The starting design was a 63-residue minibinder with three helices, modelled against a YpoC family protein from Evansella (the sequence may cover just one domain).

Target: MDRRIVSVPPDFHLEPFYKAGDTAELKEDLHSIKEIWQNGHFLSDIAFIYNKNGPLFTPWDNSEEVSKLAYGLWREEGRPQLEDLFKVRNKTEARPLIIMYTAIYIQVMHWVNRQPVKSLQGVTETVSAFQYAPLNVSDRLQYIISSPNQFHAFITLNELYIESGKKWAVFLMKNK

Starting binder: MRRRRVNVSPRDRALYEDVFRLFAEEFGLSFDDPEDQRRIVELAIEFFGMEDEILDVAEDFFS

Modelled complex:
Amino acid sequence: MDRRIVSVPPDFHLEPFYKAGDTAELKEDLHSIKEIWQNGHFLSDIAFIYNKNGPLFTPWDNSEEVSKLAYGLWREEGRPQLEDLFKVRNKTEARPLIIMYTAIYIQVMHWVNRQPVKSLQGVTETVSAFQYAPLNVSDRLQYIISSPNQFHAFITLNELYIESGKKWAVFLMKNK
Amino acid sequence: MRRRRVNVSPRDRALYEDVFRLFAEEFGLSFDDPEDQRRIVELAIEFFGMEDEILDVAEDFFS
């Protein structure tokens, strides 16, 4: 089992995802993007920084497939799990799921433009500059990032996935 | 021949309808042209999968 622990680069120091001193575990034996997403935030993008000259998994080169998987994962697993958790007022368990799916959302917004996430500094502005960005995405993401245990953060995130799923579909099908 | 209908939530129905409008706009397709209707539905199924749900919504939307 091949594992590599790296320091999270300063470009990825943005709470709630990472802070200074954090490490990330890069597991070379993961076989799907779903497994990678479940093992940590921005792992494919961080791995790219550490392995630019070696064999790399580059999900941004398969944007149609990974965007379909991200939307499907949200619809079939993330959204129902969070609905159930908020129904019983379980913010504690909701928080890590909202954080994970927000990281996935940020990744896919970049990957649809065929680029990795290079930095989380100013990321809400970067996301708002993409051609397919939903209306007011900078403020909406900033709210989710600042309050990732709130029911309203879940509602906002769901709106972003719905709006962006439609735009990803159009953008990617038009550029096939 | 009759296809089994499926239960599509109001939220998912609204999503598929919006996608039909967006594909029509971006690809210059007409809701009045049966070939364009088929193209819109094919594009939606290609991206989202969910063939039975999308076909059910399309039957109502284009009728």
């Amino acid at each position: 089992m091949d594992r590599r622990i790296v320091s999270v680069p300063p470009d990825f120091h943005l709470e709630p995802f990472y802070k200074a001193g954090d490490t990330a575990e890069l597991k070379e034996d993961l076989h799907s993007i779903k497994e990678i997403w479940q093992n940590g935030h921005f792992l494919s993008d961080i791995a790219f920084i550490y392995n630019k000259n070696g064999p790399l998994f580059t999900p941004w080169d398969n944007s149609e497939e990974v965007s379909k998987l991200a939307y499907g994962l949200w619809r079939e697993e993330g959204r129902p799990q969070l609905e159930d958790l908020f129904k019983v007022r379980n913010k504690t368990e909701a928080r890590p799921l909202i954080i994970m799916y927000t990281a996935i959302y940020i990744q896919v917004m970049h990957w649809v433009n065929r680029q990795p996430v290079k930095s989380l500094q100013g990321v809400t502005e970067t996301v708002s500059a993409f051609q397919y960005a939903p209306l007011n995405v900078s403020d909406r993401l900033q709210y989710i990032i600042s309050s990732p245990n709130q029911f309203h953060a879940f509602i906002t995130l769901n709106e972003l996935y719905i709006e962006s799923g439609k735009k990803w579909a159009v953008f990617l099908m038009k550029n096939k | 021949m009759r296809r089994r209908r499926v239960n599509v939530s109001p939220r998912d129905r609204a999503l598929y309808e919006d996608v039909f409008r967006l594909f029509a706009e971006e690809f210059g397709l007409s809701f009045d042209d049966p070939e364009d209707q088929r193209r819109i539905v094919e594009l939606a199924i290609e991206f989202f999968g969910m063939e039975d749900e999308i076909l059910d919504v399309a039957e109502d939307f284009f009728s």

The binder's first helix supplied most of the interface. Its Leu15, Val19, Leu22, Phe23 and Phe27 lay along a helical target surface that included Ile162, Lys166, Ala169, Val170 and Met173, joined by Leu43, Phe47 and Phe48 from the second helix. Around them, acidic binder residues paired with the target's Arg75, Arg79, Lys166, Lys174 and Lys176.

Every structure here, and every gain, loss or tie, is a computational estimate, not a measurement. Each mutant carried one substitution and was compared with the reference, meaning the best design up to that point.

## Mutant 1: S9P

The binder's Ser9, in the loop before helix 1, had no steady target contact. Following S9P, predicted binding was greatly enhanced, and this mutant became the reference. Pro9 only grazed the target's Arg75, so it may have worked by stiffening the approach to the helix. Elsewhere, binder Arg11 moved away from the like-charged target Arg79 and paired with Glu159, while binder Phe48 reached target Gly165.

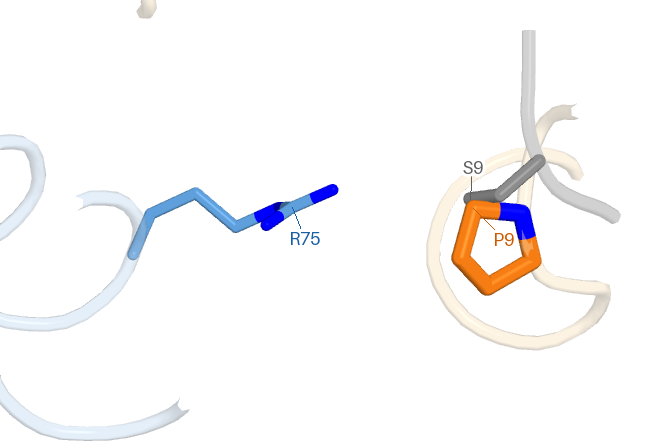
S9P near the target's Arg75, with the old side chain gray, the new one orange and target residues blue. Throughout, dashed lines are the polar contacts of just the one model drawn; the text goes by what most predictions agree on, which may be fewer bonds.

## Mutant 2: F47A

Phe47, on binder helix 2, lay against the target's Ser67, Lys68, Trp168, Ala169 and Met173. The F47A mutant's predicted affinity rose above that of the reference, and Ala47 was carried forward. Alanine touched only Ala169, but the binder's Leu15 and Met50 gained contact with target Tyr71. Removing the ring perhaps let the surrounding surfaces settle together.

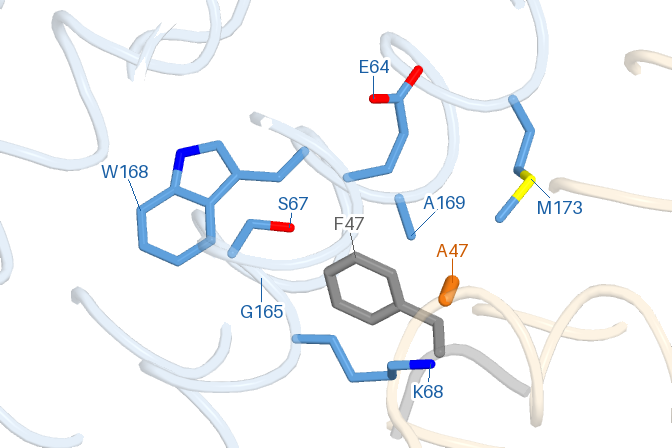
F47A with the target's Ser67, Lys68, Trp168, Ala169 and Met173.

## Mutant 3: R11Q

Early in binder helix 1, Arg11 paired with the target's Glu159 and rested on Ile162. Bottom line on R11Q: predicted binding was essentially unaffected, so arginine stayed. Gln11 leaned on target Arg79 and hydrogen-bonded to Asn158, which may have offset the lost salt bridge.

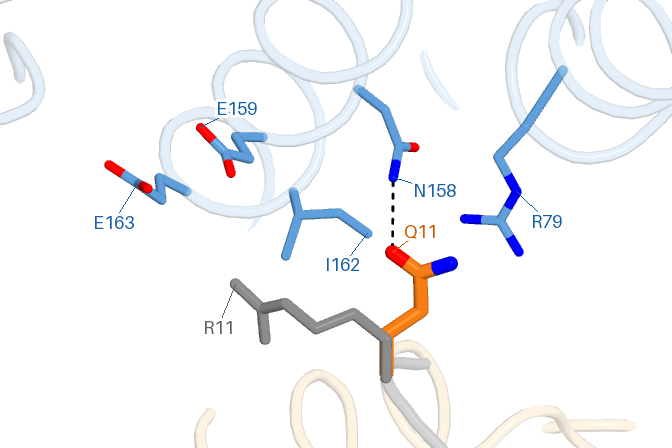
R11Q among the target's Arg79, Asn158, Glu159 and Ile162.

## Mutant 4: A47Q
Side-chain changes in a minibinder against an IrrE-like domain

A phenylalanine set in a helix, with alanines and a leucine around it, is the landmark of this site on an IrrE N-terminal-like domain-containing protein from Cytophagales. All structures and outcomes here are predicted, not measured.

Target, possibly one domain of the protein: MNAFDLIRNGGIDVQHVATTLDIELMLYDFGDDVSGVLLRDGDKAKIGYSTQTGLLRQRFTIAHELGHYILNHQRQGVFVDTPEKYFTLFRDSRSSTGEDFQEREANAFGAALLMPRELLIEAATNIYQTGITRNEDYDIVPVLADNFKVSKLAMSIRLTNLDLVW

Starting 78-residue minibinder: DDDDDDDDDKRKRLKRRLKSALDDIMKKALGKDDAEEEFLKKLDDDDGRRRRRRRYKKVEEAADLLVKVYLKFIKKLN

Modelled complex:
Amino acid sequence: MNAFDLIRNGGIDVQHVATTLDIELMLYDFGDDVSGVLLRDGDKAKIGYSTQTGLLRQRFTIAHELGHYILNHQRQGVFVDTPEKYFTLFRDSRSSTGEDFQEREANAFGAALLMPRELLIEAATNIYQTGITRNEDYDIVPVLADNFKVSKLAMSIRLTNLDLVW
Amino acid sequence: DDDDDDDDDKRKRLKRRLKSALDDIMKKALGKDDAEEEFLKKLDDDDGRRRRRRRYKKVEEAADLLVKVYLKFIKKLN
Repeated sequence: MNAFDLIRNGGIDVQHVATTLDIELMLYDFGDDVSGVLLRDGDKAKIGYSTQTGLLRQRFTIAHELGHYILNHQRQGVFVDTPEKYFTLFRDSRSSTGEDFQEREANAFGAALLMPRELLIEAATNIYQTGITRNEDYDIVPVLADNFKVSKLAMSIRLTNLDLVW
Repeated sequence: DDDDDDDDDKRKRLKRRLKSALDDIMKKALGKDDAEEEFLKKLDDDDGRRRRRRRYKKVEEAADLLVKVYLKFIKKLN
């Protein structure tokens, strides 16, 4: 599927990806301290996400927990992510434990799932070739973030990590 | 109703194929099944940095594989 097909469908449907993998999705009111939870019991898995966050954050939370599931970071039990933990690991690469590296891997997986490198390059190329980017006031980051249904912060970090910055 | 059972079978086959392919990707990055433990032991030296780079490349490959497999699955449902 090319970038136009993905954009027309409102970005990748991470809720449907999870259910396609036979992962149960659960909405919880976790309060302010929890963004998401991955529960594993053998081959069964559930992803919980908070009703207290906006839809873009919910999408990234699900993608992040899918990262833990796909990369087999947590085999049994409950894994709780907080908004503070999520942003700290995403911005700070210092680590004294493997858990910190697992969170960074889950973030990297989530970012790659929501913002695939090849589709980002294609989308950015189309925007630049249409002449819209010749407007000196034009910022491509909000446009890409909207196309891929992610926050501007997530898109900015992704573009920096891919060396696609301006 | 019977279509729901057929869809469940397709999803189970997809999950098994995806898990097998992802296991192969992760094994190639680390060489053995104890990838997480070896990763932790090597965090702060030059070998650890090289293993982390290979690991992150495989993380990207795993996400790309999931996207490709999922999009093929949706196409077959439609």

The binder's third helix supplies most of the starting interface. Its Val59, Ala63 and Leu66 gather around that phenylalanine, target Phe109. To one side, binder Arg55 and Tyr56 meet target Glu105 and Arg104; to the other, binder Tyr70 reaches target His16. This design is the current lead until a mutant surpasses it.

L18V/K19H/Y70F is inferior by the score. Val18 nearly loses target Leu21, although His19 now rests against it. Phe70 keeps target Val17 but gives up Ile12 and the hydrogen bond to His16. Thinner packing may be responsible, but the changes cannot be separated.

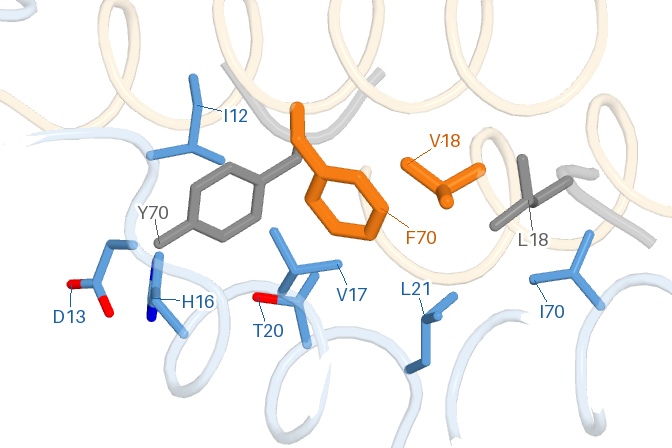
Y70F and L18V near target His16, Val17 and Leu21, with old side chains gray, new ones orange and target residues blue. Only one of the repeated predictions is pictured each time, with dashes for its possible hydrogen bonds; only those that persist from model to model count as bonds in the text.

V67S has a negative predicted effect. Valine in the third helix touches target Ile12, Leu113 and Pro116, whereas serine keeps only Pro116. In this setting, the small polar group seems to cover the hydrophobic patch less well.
○ ○ ○
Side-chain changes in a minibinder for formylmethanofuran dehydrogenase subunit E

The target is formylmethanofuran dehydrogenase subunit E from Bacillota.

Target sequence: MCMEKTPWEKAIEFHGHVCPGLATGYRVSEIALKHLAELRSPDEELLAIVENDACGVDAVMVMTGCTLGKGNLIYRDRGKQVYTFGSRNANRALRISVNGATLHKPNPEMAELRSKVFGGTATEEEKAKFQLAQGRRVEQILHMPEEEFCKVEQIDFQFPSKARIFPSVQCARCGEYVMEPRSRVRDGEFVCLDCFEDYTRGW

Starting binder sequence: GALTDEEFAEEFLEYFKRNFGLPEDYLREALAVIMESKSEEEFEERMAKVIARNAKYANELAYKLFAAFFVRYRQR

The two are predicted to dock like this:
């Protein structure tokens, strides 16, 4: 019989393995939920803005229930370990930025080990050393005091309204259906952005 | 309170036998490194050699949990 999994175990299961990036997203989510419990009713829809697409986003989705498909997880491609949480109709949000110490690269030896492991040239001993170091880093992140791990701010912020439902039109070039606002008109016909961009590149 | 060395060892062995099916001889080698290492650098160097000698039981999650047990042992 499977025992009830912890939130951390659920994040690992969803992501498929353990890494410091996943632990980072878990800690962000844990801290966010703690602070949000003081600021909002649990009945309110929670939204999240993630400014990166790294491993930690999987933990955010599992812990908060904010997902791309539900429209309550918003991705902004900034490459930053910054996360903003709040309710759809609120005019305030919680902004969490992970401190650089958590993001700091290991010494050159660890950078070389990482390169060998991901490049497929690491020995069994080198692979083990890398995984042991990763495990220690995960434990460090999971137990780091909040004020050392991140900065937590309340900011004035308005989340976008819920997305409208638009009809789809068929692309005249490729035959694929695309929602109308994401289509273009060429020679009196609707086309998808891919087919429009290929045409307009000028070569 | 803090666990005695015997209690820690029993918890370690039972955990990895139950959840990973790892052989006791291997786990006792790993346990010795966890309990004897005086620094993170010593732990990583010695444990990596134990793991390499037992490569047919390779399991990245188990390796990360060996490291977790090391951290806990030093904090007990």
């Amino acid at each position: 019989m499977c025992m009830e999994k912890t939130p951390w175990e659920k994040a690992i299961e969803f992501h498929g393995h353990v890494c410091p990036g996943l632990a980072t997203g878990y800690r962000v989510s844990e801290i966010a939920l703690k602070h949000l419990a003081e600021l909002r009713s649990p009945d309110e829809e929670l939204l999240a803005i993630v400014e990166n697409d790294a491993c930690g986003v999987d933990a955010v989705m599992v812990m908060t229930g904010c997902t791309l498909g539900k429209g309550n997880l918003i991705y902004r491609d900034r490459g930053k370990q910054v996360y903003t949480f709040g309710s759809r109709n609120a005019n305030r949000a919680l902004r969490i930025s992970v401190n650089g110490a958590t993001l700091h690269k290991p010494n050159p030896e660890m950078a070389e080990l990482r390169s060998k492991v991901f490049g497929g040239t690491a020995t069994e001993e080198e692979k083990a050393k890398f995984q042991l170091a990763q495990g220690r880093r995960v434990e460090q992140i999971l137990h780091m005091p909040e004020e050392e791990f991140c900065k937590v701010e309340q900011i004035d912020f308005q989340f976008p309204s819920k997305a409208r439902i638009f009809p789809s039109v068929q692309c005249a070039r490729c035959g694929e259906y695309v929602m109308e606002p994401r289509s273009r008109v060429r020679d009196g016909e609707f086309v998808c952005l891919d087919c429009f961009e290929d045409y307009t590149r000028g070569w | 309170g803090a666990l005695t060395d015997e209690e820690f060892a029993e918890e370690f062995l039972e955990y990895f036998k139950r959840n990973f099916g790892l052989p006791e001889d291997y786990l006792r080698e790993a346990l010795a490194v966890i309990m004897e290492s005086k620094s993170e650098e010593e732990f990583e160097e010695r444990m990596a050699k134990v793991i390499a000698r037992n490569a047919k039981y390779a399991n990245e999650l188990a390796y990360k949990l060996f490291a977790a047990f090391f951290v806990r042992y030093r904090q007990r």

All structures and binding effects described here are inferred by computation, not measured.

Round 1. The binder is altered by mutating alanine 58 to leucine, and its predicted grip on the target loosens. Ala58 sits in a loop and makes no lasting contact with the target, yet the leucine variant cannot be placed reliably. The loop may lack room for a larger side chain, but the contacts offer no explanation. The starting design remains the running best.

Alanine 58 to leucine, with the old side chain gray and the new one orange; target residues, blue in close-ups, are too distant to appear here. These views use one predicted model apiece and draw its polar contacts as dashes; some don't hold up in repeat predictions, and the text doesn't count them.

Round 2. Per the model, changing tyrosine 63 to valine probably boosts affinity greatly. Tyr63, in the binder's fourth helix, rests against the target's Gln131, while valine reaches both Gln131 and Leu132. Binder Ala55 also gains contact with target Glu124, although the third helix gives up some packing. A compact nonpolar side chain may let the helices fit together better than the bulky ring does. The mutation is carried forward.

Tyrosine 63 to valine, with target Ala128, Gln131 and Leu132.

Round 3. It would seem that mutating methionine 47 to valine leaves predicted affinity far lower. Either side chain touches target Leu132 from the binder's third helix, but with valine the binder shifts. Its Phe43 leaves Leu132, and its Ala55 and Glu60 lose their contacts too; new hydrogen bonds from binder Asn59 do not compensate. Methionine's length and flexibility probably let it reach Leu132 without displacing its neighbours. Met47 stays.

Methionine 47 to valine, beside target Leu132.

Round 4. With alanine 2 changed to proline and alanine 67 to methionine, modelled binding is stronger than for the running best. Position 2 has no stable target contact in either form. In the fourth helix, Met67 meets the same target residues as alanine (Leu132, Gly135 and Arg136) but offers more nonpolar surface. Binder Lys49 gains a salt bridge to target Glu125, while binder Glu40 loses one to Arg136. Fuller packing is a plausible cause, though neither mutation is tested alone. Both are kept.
○ ○ ○
## What you have to do:
Reprint exactly the lines above that start at the one with "Side-chain changes in a minibinder for" and end at the one with "The two are", keeping both and adding none.

## The answer:
Side-chain changes in a minibinder for formylmethanofuran dehydrogenase subunit E

The target is formylmethanofuran dehydrogenase subunit E from Bacillota.

Target sequence: MCMEKTPWEKAIEFHGHVCPGLATGYRVSEIALKHLAELRSPDEELLAIVENDACGVDAVMVMTGCTLGKGNLIYRDRGKQVYTFGSRNANRALRISVNGATLHKPNPEMAELRSKVFGGTATEEEKAKFQLAQGRRVEQILHMPEEEFCKVEQIDFQFPSKARIFPSVQCARCGEYVMEPRSRVRDGEFVCLDCFEDYTRGW

Starting binder sequence: GALTDEEFAEEFLEYFKRNFGLPEDYLREALAVIMESKSEEEFEERMAKVIARNAKYANELAYKLFAAFFVRYRQR

The two are predicted to dock like this:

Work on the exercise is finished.